The handover of hostages remains, called for under the ceasefire agreement, has been among the key sticking points — along with aid deliveries, the opening of border crossings into Gaza and hopes for reconstruction — in a process backed by much of the international community to help end two years of devastating war in Gaza.

Hamas has said it is committed to the terms of the ceasefire deal, including the handover of bodies. This week, Hamas has handed over to Israel the remains of nine hostages, along with a 10th body that Israel said wasn’t that of a hostage.

The effort to find bodies followed a warning from U.S. President Donald Trump that he would green-light Israel to resume the war if Hamas doesn’t live up to its end of the deal and return all hostages’ bodies, totaling 28.

The Israeli military and Shin Bet security service, which received the remains, insisted that “Hamas is required to uphold the agreement and take the necessary steps to return all the deceased hostages.”

Hamas has said some hostages’ remains were in tunnels or buildings that were destroyed by Israel, and insisted heavy machinery is required to dig through rubble to retrieve them. The group blamed Israel for the delay, saying it had not allowed any new bulldozers into Gaza.
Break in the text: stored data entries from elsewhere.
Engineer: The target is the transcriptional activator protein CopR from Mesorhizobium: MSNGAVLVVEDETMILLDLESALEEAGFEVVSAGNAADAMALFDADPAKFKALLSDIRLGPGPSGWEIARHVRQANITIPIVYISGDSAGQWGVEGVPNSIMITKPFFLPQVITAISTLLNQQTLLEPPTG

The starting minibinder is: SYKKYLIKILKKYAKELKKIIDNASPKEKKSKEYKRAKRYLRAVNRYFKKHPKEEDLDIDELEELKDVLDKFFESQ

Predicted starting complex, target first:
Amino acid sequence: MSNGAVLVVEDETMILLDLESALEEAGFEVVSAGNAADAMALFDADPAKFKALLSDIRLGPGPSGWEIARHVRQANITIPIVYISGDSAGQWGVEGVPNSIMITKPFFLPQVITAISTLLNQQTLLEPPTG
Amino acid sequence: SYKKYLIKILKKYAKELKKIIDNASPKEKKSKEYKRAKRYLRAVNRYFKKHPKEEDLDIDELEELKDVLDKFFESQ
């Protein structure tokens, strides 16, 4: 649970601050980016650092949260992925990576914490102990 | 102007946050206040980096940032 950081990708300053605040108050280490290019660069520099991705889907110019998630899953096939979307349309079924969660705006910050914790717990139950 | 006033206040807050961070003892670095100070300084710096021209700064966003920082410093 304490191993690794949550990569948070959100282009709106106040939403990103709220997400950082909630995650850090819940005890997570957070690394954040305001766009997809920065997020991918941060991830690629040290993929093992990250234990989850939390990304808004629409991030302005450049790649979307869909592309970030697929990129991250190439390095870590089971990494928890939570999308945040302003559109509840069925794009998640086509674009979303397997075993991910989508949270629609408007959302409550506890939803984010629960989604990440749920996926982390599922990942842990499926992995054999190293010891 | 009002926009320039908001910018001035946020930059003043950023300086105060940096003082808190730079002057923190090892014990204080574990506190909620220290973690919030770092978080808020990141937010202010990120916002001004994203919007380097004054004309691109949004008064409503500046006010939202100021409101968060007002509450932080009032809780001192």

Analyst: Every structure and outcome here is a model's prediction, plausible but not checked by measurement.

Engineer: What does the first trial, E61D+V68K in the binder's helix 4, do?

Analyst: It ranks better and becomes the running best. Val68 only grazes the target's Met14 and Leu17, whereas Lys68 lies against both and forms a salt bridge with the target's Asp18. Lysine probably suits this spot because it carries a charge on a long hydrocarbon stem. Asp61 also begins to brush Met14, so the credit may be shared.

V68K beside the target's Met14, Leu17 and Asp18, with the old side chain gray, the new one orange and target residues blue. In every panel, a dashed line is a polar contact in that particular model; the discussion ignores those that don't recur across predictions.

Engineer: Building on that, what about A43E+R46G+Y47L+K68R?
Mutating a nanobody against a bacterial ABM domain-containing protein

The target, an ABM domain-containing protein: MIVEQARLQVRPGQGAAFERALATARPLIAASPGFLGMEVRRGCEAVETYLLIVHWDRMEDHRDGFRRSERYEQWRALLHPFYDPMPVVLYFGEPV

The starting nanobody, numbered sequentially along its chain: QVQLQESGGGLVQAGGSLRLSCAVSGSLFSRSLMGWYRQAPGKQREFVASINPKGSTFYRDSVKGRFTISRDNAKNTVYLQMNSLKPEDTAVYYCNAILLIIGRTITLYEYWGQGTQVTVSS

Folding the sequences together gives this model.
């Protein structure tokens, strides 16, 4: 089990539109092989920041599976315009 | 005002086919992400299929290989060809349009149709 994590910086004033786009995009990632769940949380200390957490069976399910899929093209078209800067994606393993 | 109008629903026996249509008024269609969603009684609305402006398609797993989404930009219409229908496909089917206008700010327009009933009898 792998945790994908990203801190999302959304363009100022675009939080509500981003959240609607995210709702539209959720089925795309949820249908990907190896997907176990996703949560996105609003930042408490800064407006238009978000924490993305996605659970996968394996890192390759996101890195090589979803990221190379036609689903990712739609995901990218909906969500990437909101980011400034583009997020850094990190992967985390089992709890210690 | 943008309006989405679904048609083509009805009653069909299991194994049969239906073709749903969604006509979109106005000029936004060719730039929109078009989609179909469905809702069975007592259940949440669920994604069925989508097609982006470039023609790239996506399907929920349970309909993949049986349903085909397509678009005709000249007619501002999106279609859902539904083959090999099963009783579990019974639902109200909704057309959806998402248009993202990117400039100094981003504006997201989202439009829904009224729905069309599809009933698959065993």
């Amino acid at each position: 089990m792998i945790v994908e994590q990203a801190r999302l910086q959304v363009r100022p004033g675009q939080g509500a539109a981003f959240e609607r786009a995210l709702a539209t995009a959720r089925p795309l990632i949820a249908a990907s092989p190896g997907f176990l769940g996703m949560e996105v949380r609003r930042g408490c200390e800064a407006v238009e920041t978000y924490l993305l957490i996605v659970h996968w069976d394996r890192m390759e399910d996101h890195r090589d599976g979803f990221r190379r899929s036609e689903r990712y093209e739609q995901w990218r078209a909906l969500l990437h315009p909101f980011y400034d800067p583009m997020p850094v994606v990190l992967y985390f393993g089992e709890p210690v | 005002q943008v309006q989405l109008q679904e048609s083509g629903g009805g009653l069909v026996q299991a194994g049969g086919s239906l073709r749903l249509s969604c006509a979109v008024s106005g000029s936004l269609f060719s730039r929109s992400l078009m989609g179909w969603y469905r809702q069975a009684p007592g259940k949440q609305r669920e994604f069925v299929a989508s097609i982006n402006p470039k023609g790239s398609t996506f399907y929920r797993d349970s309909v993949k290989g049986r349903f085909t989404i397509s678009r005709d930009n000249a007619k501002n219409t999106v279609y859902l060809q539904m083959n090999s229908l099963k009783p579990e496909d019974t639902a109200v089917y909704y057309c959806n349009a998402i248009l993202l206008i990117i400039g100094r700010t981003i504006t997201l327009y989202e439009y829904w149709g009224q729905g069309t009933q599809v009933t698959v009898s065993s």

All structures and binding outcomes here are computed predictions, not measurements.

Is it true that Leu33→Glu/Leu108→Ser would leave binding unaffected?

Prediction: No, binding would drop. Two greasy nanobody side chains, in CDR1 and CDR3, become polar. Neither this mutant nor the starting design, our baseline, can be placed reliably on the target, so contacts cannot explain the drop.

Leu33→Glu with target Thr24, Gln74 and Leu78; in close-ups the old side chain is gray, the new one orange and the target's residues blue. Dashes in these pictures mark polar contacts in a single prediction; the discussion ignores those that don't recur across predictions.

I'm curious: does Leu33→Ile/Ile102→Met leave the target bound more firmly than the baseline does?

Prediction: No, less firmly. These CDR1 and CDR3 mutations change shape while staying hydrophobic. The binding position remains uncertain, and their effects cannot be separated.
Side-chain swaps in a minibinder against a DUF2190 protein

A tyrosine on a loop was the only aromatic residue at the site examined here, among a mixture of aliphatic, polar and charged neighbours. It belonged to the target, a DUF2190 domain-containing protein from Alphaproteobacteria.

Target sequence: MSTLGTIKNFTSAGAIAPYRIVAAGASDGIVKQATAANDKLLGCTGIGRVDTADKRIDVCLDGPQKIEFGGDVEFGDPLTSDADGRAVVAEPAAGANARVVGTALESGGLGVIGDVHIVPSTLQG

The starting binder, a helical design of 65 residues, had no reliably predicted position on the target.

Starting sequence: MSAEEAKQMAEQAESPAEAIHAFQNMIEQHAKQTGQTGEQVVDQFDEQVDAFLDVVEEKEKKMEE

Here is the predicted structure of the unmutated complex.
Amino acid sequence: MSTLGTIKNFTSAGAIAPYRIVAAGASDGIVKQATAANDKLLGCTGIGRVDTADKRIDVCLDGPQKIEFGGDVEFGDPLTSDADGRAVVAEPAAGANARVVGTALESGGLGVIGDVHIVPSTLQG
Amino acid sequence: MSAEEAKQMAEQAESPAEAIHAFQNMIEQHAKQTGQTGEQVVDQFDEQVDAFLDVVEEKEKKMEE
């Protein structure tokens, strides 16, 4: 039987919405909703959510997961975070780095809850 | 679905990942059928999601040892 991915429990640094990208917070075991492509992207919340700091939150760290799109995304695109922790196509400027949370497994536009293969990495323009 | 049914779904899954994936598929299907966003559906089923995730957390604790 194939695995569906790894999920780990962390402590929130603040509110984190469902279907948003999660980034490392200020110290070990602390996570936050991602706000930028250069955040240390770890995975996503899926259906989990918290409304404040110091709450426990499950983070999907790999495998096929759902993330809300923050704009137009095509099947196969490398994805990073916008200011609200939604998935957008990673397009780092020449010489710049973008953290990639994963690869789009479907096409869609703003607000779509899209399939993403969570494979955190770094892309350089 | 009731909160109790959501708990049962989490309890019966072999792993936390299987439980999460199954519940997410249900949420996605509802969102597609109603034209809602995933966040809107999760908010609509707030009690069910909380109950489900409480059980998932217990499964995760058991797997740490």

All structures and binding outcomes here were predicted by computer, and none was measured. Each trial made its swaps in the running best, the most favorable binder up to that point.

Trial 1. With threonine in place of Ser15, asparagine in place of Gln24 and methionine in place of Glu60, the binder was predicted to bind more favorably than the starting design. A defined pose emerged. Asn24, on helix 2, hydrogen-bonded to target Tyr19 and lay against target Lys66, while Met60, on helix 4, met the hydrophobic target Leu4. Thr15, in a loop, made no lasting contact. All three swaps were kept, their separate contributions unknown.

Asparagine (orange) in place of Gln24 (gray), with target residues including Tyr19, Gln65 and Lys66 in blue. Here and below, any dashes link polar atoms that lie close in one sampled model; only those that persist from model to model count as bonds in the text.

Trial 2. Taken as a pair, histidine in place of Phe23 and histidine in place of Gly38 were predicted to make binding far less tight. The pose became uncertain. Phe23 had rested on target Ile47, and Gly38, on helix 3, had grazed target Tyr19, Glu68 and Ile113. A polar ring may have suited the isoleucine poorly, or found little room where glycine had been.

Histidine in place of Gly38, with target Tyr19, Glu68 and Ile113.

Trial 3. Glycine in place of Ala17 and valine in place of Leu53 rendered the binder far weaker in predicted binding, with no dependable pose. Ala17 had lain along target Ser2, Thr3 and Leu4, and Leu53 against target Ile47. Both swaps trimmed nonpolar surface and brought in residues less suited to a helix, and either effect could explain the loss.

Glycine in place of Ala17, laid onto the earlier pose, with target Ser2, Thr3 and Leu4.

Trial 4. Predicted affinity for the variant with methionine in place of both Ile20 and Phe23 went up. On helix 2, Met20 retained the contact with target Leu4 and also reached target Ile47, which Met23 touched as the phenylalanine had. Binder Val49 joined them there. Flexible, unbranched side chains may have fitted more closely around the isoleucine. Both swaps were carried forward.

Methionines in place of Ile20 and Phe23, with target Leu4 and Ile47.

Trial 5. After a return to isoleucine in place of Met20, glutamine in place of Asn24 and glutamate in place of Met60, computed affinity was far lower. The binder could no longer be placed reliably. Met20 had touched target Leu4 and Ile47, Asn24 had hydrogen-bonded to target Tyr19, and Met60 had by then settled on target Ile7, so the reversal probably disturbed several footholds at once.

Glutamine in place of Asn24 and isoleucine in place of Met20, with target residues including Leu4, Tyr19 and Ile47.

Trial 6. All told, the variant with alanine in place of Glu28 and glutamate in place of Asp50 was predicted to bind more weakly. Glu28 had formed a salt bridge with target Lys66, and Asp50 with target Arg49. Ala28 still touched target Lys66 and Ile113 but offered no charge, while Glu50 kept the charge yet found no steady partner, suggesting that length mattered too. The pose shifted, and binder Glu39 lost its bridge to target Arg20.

Most heavy equipment in the territory was destroyed during the war triggered by the Oct. 7, 2023 attacks in Israel, leaving only a limited amount as Palestinians try to clear massive amounts of rubble across Gaza.

On Friday, two bulldozers plowed up pits in the earth as Hamas searched for hostages’ remains in Hamad City, a complex of apartment towers in the city of Khan Younis. Israeli forces repeatedly bombarded the towers during the war, toppling some, and troops conducted a weeklong raid there in March 2024, fighting militants.
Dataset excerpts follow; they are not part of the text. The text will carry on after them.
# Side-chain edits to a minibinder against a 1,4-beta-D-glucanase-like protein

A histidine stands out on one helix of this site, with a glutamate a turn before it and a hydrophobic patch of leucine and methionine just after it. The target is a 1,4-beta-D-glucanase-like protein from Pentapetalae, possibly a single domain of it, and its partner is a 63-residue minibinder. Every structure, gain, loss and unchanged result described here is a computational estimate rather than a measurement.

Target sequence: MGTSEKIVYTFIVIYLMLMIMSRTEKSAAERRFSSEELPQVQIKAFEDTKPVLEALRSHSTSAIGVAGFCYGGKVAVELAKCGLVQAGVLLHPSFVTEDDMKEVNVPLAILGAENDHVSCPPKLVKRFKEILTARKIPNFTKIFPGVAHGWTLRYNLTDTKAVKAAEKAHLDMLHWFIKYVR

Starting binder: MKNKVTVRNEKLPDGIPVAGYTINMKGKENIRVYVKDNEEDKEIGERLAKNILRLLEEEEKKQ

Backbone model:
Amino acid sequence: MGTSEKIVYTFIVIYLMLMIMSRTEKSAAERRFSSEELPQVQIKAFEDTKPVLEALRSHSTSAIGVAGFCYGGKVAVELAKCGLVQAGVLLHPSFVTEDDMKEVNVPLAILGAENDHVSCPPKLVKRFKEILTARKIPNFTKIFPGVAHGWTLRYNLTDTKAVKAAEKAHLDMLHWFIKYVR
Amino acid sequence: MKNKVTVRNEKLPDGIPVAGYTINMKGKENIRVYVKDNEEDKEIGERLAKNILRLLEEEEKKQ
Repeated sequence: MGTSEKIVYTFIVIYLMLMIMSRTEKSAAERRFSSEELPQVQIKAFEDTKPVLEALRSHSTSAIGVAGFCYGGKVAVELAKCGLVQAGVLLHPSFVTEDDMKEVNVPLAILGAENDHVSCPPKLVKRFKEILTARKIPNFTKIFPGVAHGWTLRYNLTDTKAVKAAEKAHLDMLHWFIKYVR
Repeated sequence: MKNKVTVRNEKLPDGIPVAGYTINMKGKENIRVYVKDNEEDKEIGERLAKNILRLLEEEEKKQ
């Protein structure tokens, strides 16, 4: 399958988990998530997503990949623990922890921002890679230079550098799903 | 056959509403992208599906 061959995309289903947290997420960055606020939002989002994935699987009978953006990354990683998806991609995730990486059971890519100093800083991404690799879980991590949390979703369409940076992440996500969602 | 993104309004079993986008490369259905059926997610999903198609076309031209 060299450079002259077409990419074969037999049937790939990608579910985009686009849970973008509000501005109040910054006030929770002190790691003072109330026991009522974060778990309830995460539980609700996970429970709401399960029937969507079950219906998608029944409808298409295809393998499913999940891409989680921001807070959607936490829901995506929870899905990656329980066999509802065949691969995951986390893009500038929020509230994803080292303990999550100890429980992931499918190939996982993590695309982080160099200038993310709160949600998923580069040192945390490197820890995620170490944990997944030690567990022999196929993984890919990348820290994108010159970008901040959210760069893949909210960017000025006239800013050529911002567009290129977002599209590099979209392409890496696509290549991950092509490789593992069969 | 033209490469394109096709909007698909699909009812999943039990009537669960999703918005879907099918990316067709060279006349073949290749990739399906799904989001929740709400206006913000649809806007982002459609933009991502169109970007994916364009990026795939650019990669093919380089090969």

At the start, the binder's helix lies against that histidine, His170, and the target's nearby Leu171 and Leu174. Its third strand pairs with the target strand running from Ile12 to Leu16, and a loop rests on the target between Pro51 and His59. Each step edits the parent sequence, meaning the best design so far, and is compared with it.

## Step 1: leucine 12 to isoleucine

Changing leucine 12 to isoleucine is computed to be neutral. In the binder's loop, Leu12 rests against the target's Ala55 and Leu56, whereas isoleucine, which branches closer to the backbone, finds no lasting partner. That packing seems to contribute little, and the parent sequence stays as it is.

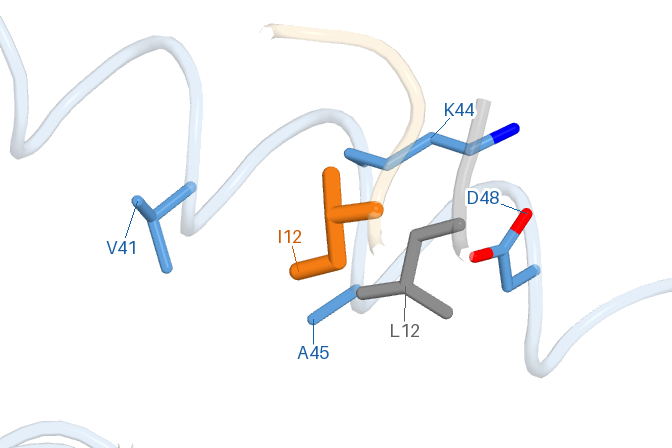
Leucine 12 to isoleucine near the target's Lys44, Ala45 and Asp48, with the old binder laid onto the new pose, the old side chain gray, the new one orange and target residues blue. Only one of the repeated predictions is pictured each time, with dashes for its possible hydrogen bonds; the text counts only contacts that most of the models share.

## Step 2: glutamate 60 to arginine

While much focus has been on the handover of hostages’ remains, Hamas has urged mediators to increase the flow of aid into Gaza, expedite the opening of the Rafah border crossing with Egypt and start reconstruction.

It also said work should “start immediately” to set up a committee of Palestinian independents who will run Gaza and called for Israeli troops to continue pulling back from agreed-upon areas.
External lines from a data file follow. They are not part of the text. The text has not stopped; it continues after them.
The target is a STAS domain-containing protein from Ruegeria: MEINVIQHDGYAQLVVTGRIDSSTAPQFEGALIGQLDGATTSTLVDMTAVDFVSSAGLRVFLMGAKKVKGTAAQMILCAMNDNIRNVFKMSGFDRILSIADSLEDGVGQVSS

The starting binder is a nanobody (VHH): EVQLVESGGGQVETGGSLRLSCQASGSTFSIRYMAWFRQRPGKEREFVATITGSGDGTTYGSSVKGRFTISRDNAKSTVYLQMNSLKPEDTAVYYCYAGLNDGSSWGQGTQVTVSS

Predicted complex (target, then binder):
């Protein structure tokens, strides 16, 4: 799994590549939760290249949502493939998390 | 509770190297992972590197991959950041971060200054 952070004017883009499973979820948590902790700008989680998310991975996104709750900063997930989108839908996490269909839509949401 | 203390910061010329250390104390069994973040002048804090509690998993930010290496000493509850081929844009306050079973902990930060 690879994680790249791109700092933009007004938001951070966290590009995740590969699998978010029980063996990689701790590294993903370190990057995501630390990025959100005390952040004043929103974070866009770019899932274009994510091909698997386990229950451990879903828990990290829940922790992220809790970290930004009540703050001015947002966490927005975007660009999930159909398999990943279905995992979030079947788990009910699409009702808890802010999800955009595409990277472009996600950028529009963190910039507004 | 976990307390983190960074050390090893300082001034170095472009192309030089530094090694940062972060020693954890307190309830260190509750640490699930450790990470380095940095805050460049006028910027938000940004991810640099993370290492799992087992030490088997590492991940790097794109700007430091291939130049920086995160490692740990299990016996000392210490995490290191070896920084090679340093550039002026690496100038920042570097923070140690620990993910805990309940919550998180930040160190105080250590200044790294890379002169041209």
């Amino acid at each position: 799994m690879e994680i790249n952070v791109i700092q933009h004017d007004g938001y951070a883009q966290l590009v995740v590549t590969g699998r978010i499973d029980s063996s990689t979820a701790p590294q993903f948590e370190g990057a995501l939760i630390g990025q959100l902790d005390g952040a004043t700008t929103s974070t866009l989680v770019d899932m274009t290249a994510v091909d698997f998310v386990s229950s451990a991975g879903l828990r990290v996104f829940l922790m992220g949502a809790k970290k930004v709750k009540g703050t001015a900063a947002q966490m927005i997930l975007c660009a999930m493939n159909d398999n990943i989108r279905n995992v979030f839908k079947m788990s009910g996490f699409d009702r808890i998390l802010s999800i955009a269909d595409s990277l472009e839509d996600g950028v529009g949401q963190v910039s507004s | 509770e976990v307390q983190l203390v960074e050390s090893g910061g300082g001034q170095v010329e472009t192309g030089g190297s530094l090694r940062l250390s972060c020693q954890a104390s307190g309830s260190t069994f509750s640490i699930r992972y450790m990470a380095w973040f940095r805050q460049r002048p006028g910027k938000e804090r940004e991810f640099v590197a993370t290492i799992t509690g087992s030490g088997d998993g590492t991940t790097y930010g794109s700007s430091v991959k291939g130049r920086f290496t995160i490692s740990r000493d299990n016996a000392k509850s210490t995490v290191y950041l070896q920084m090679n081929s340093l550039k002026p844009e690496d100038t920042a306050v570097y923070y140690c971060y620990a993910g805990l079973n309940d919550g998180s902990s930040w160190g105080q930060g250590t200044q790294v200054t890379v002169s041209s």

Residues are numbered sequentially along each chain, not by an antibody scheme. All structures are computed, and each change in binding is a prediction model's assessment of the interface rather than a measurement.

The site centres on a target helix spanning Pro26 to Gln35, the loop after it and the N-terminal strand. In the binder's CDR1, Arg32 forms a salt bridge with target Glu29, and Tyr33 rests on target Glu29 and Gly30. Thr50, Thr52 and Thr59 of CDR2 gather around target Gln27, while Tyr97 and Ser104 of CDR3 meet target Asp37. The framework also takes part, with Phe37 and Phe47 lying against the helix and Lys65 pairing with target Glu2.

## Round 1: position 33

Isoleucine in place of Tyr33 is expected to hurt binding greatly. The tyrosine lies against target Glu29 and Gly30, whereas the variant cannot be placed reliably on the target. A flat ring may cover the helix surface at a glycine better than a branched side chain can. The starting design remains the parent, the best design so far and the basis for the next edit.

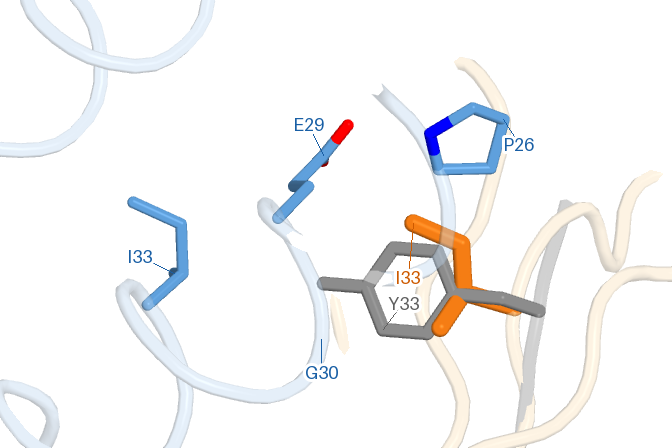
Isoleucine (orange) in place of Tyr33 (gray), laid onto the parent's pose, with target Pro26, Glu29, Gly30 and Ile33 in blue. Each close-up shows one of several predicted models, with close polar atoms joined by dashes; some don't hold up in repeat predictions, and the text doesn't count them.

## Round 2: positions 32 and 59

The ceasefire plan introduced by Trump had called for all hostages — living and dead — to be handed over by a deadline that expired Monday. But under the deal, if that didn’t happen, Hamas was to share information about deceased hostages and try to hand them over as soon as possible.

Israeli Prime Minister Benjamin Netanyahu has said that Israel “will not compromise” and demanded that Hamas fulfill the requirements laid out in the ceasefire deal about the return of hostages’ bodies.